Azouma leur explique que pendant leurs règles, les filles peuvent faire tout ce qu’elles veulent: pratiquer un sport, aller à l’école, préparer à manger pour tout le monde. Les élèves apprennent que les menstruations ne justifient pas la moquerie et que les filles peuvent éviter les désagréments avec des gestes simples comme changer et laver régulièrement les protections. C’est grâce à la présence et aux encouragements d’Azouma qu’aujourd’hui, trois générations de femmes – Nangnon, Sahadath et Koto – se livrent et parlent ouvertement du cycle menstruel, même avec des personnes étrangères.

Les leçons appelées «causeries éducatives », pendant lesquelles des sujets comme la puberté sont abordés, sont très appréciées par les élèves.

Au tour de la communauté

Les propos de la mère de Nangnon soulignent l’importance de parler ouvertement du cycle menstruel: «Moi aussi j’apprends des choses grâce à ma fille. J’aurais aimé savoir plus tôt que les règles sont un phénomène naturel qui sont le signe qu’une femme peut avoir des enfants.» Elle-même n’a pas osé préparer sa fille à ce moment où elle passerait du statut de fillette à celui de jeune femme.

Ouagou voit désormais grandir une génération qui ne parle peut-être pas en public du cycle féminin et de ses implications pour les filles et les femmes, mais qui sait de quoi il s’agit.
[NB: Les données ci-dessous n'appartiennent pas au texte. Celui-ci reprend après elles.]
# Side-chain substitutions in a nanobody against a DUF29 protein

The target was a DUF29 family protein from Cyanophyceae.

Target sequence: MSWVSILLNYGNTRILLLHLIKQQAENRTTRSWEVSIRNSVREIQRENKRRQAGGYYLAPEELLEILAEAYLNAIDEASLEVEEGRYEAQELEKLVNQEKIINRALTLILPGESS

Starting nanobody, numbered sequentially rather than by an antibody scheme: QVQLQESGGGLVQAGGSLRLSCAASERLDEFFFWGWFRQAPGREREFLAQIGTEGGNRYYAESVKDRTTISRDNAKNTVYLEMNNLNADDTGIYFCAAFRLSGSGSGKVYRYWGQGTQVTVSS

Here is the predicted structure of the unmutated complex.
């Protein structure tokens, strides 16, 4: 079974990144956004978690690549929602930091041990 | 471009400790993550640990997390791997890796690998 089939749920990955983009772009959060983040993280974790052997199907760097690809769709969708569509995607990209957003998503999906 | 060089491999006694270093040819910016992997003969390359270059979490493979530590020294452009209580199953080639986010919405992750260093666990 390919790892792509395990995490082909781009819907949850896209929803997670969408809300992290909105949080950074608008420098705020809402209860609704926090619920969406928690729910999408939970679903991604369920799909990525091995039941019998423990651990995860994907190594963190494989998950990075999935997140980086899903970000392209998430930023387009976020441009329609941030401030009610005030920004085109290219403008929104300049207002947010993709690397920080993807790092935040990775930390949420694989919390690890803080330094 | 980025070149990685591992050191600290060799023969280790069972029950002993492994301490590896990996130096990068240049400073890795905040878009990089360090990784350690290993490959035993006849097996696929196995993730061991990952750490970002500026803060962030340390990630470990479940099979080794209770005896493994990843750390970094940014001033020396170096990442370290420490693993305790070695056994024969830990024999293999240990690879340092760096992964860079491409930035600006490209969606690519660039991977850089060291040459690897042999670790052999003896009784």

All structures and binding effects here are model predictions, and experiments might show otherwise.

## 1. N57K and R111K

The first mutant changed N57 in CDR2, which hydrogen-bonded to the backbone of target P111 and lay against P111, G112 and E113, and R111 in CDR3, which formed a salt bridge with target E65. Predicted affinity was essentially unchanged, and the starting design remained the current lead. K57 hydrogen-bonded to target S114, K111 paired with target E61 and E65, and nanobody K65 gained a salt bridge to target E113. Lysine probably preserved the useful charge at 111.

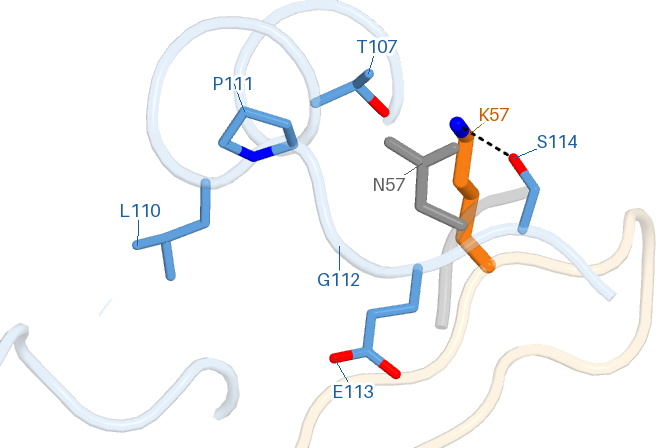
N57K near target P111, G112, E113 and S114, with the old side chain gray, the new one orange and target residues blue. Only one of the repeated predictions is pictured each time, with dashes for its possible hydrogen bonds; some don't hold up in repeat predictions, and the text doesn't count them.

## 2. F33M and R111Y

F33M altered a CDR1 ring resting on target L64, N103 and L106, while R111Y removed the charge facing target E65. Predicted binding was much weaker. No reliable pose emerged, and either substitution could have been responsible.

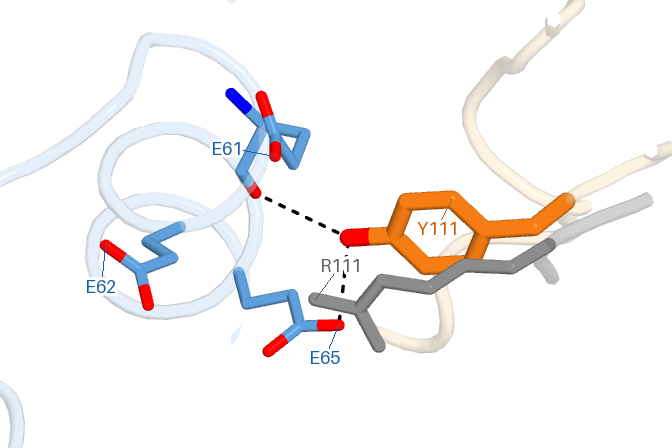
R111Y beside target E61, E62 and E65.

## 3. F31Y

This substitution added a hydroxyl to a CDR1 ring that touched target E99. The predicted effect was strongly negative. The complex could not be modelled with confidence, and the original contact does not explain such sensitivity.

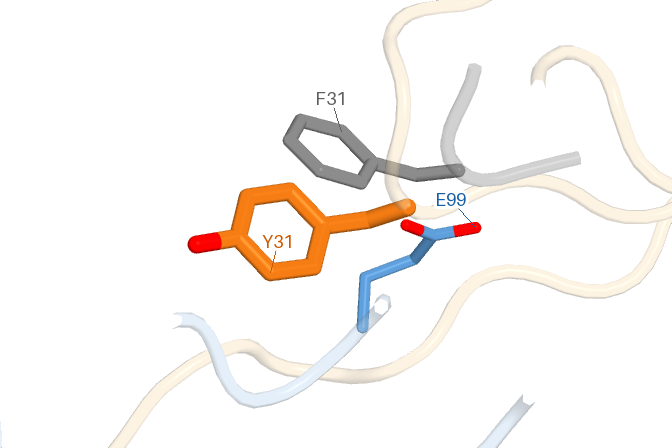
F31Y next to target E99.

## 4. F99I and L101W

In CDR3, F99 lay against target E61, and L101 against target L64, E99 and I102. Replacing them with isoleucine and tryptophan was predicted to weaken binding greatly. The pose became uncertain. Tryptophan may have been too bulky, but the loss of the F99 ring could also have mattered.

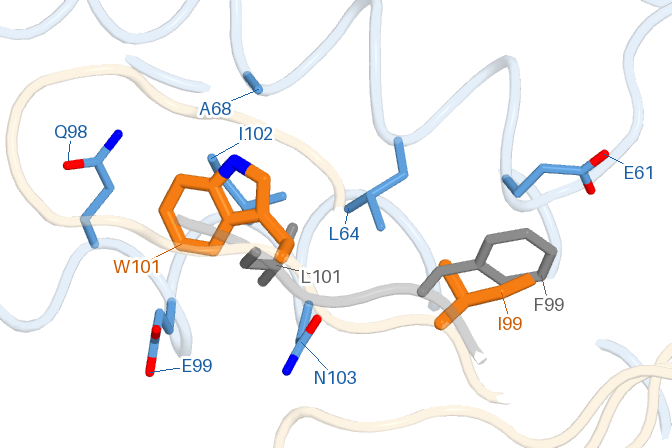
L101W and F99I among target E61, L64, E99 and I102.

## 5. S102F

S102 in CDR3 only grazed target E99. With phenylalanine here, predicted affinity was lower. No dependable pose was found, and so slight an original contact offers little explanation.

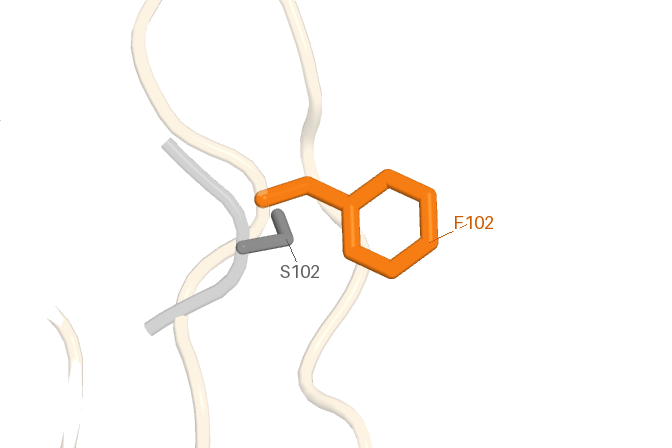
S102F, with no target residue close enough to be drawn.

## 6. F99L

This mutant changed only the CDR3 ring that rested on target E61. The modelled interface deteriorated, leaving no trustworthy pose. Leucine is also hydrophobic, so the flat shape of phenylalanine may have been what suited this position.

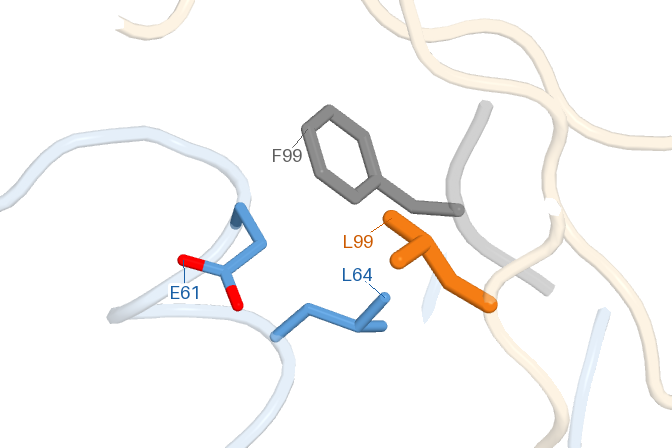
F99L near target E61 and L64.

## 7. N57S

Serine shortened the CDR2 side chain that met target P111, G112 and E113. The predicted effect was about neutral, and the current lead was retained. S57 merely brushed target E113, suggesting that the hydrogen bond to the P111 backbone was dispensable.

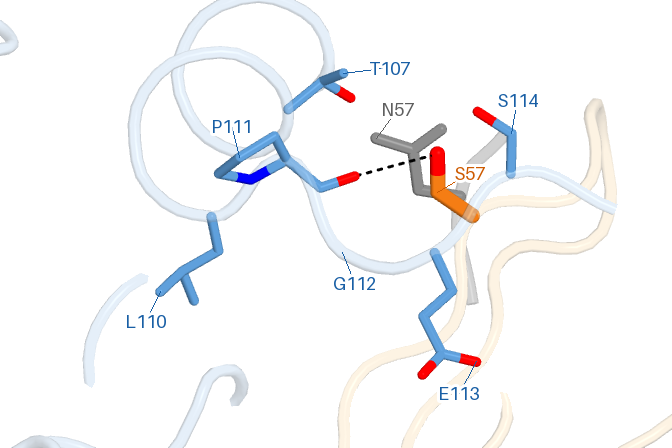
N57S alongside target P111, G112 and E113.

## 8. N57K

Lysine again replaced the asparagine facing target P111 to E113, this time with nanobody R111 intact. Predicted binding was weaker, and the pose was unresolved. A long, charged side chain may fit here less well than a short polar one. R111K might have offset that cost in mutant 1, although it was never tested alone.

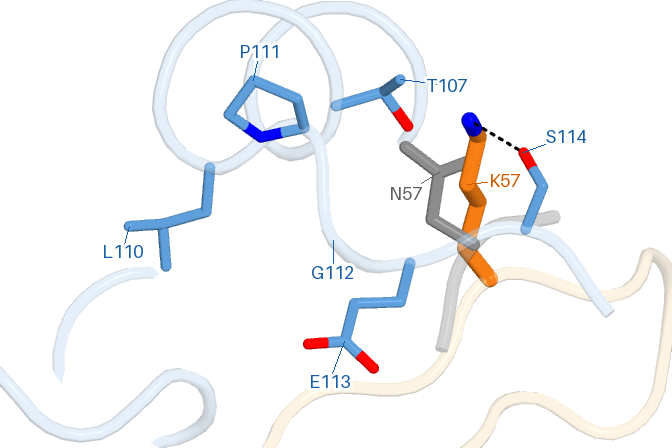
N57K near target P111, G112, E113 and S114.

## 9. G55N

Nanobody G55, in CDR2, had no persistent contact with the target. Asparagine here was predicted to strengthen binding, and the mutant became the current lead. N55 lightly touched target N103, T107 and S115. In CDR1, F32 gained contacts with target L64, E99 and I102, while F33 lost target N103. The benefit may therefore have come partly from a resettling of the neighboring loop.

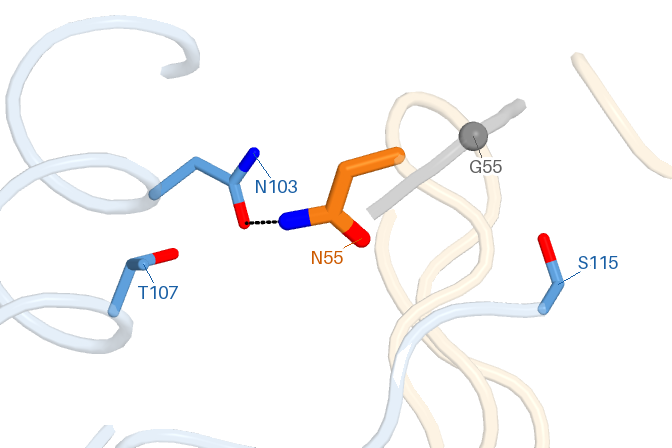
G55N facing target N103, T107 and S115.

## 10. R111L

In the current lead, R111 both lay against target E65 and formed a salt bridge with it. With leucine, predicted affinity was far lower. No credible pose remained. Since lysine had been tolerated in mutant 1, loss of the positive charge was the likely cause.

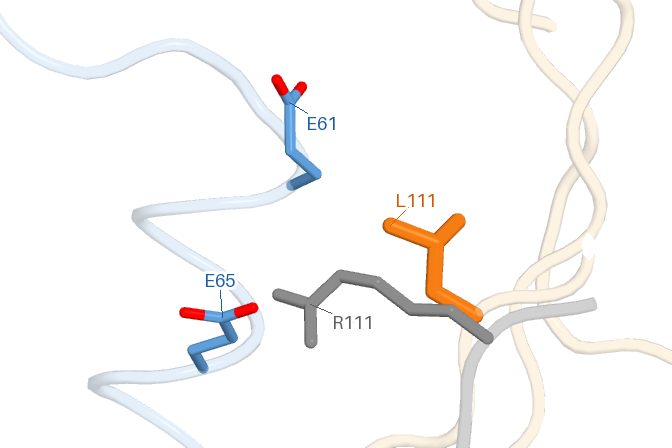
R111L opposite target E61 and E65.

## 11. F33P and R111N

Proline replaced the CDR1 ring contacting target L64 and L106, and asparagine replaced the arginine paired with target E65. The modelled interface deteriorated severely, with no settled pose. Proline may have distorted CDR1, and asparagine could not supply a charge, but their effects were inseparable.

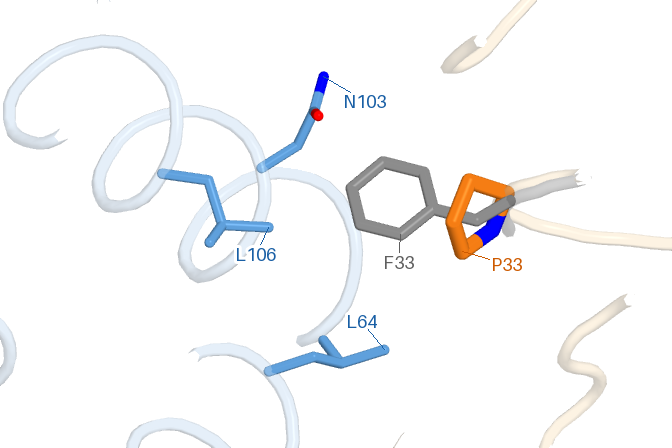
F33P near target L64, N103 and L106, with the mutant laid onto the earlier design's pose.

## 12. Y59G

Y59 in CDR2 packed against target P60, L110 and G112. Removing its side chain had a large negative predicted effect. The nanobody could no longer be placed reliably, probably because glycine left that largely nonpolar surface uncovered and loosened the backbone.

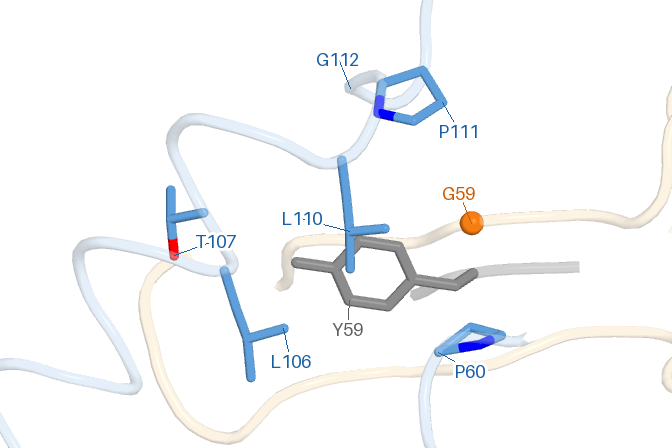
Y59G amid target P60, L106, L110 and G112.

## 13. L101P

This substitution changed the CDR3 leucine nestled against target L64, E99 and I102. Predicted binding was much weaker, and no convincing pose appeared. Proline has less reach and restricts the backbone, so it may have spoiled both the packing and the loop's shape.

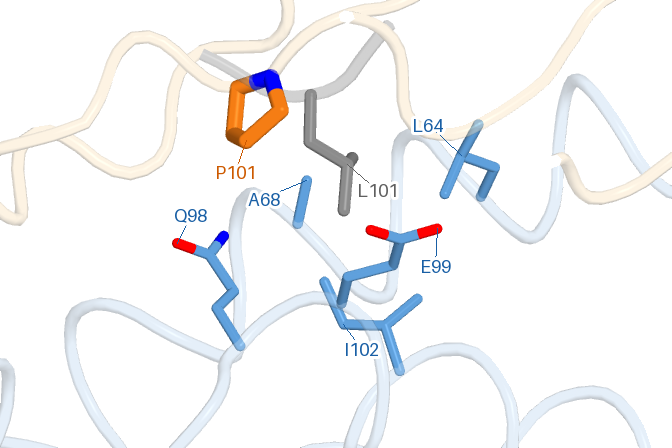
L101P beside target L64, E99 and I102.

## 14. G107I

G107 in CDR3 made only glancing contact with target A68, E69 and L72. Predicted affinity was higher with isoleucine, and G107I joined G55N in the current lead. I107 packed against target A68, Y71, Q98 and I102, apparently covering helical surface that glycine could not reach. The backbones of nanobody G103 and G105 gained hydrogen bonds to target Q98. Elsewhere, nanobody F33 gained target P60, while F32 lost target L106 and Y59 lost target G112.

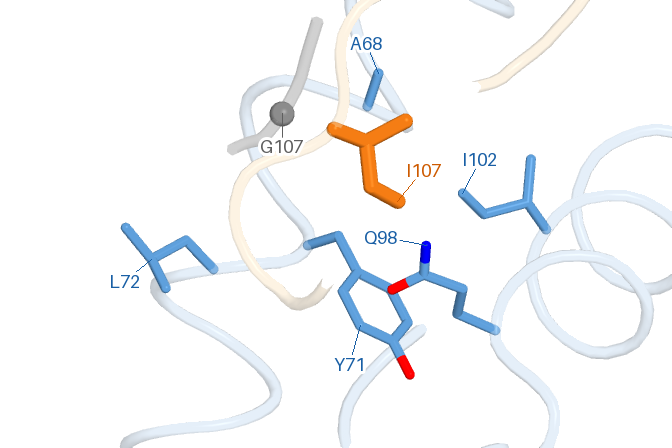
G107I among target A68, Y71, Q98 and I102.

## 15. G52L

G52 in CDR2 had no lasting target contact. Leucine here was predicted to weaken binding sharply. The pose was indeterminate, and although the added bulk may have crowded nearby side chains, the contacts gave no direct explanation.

Qui sait qu’il faut briser le tabou, dépasser les mythes et les idées reçues. Une génération qui n’a plus honte et qui ne s’impose plus de limites, même pendant cette période du mois.

Nangnon fait partie de cette génération. Lorsqu’on lui demande ce qu’elle aimerait faire plus tard, la jeune femme, d’habitude si réservée, n’hésite pas un instant: «Enseignante!» De préférence ici, à l’école. Et si elle a un jour une fille, elle souhaite que celle-ci soit informée très tôt sur le cycle féminin. Il ne faudrait pas qu’elle ne sache pas ce qui lui arrive. Il ne faudrait pas qu’elle en ait peur. Non, cela ne devra jamais arriver à sa fille.

 

Le projet NimDora au Bénin est essentiellement financé par des fondations et des institutions publiques ainsi que par des
dons. Ces fonds sont complétés par des contributions de la DDC.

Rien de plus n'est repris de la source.